--- TASK INPUT ---
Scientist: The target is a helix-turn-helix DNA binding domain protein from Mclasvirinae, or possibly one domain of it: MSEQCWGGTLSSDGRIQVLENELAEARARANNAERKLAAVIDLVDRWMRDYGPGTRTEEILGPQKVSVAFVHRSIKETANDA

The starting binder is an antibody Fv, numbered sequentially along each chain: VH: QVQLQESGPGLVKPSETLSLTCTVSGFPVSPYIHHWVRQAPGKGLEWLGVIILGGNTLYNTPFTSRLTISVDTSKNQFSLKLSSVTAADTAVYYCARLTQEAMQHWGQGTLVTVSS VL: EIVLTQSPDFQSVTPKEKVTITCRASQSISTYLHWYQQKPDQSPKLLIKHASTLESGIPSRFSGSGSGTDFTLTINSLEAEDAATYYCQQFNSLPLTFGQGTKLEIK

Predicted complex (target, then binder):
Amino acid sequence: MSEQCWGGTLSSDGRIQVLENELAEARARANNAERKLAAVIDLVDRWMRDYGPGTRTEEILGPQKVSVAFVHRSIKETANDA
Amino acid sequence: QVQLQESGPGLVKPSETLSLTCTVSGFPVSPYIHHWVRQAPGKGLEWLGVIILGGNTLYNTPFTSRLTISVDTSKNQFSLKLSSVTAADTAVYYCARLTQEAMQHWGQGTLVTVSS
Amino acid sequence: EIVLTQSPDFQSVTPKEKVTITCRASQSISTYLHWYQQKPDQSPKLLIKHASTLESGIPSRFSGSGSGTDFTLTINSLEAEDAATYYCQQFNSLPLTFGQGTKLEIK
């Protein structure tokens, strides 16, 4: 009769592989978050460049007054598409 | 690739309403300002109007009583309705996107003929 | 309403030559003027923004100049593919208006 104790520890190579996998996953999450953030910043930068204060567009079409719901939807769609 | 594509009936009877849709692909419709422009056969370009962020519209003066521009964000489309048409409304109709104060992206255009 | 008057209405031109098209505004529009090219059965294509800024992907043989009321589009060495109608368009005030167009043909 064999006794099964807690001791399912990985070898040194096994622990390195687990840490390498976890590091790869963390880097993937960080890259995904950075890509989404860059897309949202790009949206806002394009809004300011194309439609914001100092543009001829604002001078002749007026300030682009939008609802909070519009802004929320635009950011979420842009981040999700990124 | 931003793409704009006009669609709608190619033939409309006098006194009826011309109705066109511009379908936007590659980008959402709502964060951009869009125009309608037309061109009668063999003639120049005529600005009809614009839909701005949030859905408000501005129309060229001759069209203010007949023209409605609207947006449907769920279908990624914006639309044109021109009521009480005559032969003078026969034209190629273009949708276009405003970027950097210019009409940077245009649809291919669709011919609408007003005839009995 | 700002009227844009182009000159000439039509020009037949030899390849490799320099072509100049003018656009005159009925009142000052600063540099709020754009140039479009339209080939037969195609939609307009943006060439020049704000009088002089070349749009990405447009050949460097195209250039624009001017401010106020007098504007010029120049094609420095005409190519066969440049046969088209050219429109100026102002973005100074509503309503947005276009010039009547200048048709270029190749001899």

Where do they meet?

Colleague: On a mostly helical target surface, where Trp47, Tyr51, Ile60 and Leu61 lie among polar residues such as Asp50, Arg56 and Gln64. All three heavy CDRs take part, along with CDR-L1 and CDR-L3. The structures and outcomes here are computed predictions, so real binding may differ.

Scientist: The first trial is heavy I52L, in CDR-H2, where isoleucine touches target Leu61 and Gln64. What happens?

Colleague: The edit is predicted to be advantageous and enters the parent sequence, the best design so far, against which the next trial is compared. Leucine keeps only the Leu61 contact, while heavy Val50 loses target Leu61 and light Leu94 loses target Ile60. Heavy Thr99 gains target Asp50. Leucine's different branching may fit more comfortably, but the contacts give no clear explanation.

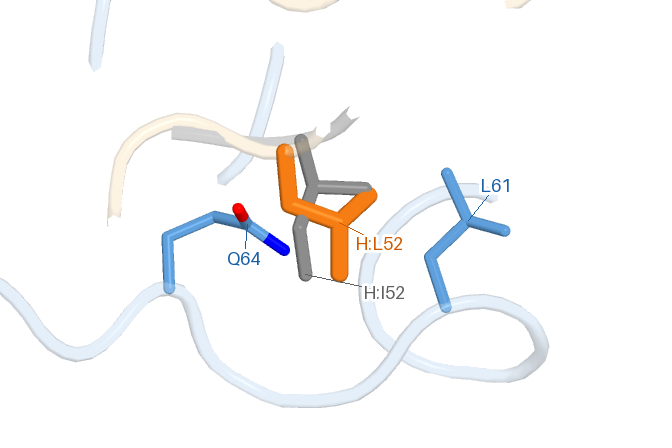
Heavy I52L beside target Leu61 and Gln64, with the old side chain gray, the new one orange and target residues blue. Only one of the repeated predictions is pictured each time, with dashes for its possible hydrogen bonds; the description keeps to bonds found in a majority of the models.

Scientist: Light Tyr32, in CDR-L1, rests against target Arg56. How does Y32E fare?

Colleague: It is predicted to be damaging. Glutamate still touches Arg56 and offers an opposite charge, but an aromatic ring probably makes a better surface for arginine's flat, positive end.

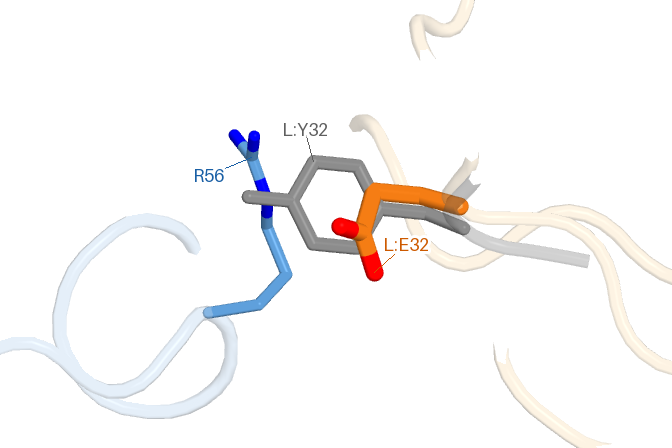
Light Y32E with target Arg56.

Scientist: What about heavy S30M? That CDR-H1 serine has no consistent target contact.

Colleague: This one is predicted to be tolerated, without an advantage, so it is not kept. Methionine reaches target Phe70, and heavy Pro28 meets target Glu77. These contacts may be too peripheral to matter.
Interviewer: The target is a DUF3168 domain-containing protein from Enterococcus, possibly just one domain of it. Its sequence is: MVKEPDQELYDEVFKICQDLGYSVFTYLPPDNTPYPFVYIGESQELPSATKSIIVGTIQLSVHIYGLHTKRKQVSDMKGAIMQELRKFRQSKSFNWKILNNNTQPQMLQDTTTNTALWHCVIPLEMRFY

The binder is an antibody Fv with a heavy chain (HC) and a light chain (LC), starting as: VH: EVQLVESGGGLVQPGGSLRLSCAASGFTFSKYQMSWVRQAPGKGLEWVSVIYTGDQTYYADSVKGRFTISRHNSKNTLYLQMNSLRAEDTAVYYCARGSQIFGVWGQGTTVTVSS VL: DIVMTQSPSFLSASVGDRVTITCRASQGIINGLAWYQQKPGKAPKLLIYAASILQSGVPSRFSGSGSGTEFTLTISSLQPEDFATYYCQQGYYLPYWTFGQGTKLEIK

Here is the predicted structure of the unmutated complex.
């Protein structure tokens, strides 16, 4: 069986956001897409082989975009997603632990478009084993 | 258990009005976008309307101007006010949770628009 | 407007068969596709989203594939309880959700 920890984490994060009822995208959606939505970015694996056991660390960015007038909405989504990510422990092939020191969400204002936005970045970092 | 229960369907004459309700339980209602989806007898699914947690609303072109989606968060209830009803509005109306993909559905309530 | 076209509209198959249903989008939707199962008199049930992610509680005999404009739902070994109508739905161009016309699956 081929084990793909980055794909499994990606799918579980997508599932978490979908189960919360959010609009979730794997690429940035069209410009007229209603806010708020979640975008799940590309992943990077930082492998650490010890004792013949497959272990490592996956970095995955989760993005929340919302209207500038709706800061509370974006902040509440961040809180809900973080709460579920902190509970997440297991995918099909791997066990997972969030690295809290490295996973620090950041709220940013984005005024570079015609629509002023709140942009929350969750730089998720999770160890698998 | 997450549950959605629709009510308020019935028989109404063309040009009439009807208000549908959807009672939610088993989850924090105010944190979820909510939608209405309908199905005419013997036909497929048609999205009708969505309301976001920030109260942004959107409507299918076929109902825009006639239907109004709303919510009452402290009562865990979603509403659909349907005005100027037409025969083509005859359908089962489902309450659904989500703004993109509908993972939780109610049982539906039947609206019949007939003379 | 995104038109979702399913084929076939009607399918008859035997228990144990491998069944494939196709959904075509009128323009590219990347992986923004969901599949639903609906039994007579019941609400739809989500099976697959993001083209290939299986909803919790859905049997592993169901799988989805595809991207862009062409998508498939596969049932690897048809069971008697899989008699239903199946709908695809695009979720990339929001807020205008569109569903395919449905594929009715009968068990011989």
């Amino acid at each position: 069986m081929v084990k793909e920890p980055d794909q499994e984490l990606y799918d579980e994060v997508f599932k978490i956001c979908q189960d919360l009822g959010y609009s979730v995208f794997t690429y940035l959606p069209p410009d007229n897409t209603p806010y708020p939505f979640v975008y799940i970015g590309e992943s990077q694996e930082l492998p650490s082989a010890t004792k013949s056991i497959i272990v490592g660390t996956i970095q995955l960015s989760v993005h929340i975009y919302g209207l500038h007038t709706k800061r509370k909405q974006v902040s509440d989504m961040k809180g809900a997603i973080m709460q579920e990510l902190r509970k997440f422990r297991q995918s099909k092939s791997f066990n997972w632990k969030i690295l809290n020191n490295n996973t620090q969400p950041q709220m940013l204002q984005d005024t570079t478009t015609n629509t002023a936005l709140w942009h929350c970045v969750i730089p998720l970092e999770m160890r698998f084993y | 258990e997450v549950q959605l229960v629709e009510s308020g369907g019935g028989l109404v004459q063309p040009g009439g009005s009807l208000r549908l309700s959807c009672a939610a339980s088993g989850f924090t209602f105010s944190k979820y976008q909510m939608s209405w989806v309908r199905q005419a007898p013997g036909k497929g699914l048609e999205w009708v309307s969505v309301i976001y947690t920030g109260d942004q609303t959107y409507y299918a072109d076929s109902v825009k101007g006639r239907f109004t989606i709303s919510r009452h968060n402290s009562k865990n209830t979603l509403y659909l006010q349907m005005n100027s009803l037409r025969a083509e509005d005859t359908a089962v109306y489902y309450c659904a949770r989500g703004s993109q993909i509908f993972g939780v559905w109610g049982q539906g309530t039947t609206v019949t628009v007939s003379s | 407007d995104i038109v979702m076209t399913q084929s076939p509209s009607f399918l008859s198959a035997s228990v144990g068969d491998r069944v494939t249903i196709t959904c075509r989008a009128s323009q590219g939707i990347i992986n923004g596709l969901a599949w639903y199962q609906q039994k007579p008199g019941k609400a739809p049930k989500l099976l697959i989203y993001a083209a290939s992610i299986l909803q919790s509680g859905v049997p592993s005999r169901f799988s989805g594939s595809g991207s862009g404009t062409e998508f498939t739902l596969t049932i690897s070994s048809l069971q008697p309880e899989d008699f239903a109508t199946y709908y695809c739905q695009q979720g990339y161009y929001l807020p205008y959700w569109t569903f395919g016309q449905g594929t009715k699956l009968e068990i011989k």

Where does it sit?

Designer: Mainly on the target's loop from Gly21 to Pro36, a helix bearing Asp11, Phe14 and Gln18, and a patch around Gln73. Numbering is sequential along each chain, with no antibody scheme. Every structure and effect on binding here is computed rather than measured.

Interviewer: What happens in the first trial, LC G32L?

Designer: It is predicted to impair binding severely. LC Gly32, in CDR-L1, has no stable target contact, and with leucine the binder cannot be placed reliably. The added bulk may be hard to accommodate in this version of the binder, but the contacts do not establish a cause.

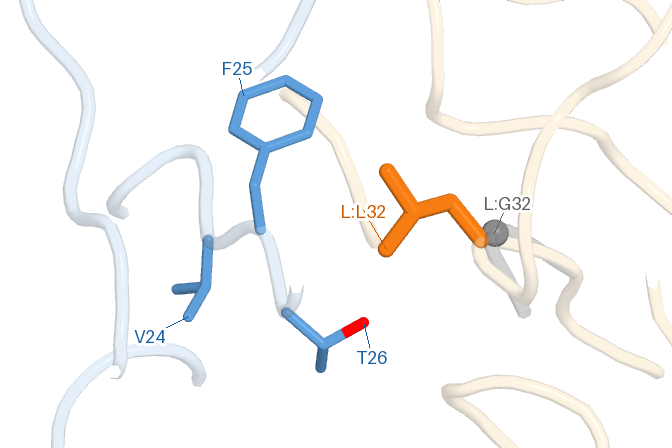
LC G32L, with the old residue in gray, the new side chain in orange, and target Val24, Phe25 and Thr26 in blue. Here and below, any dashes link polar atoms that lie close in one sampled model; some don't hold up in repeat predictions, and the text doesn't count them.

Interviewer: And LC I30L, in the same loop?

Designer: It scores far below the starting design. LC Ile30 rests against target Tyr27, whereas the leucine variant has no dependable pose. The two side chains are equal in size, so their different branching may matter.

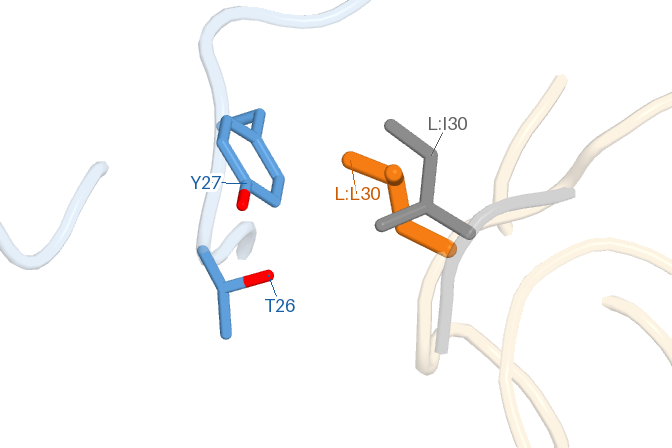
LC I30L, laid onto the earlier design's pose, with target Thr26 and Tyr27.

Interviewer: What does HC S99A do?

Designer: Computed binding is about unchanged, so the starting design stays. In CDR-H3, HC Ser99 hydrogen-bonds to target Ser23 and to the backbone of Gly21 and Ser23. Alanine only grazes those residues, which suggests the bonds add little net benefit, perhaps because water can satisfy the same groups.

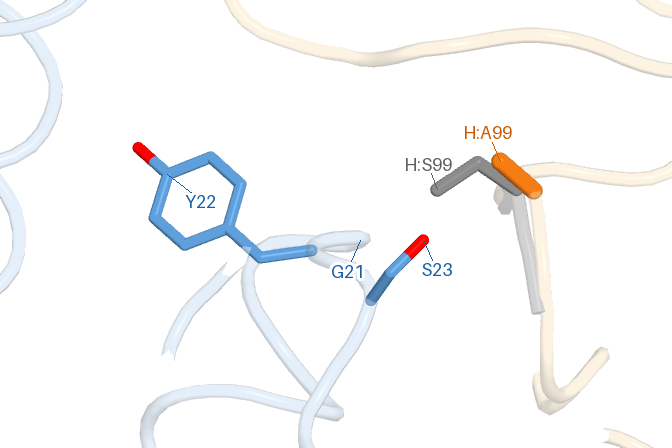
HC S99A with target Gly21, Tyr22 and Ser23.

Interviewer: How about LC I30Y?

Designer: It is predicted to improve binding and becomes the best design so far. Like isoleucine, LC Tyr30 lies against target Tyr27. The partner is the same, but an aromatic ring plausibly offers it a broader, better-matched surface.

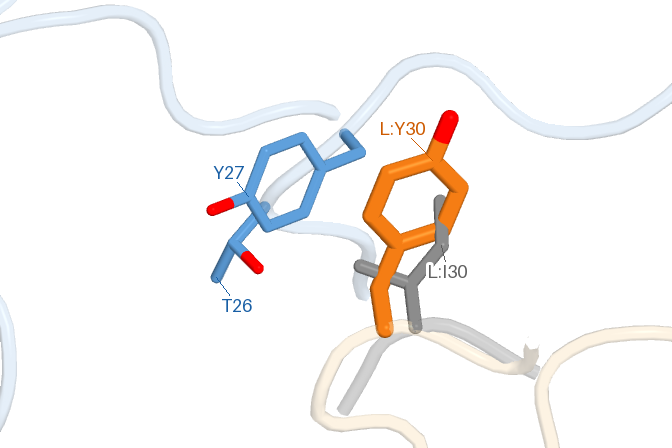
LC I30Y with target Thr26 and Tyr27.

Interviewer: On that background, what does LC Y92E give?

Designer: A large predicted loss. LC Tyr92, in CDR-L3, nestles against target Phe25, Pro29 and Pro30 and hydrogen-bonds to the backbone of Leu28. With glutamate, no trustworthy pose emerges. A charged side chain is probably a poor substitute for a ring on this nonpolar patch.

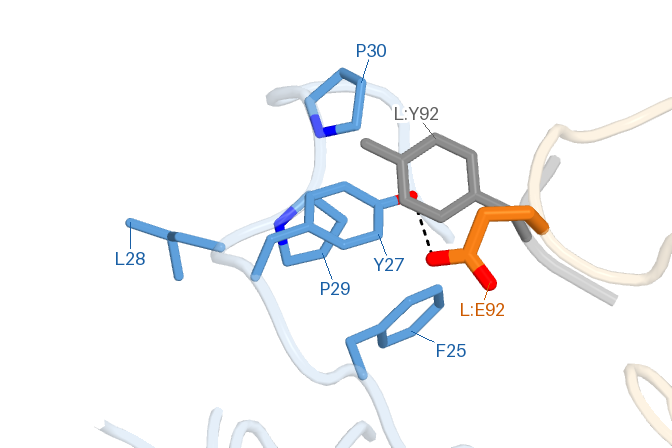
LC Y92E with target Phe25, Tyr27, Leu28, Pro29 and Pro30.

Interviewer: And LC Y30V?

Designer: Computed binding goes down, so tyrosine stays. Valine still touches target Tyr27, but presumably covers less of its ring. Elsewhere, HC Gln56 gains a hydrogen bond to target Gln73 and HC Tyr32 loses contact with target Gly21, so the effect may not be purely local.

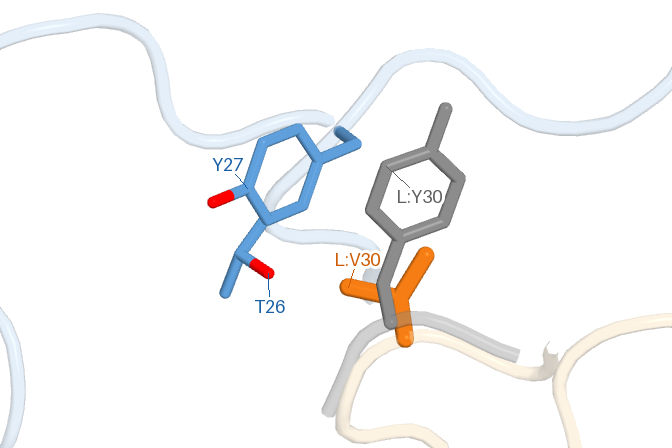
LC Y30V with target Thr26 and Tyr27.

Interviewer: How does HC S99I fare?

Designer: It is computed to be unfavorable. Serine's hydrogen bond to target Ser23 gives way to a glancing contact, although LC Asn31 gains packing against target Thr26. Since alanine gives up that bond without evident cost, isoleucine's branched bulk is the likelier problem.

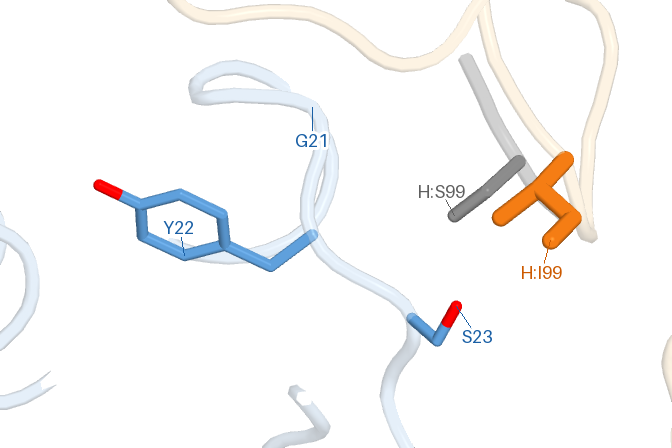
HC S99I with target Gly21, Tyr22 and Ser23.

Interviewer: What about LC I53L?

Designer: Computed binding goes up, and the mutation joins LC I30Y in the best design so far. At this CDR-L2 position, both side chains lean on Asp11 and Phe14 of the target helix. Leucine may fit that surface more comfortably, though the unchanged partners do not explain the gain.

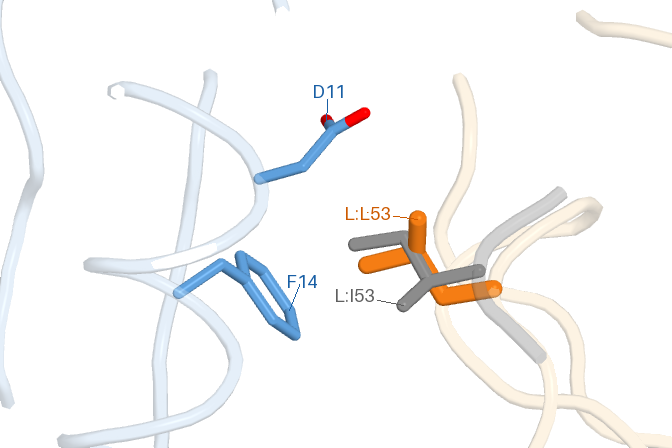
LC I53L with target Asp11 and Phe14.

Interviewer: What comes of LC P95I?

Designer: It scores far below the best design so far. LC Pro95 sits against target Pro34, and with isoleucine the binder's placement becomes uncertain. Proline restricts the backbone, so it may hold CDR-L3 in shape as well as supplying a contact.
---
PROBLEM REQUIREMENTS:
In the entries above, find the line containing "Interviewer: And LC I30L, in the same loop?" and the line containing "Interviewer: What does HC S99A do?"; give again exactly those two lines and every line between them, minus the pictures.

SOLVED EXERCISE:
Interviewer: And LC I30L, in the same loop?

Designer: It scores far below the starting design. LC Ile30 rests against target Tyr27, whereas the leucine variant has no dependable pose. The two side chains are equal in size, so their different branching may matter.

LC I30L, laid onto the earlier design's pose, with target Thr26 and Tyr27.

Interviewer: What does HC S99A do?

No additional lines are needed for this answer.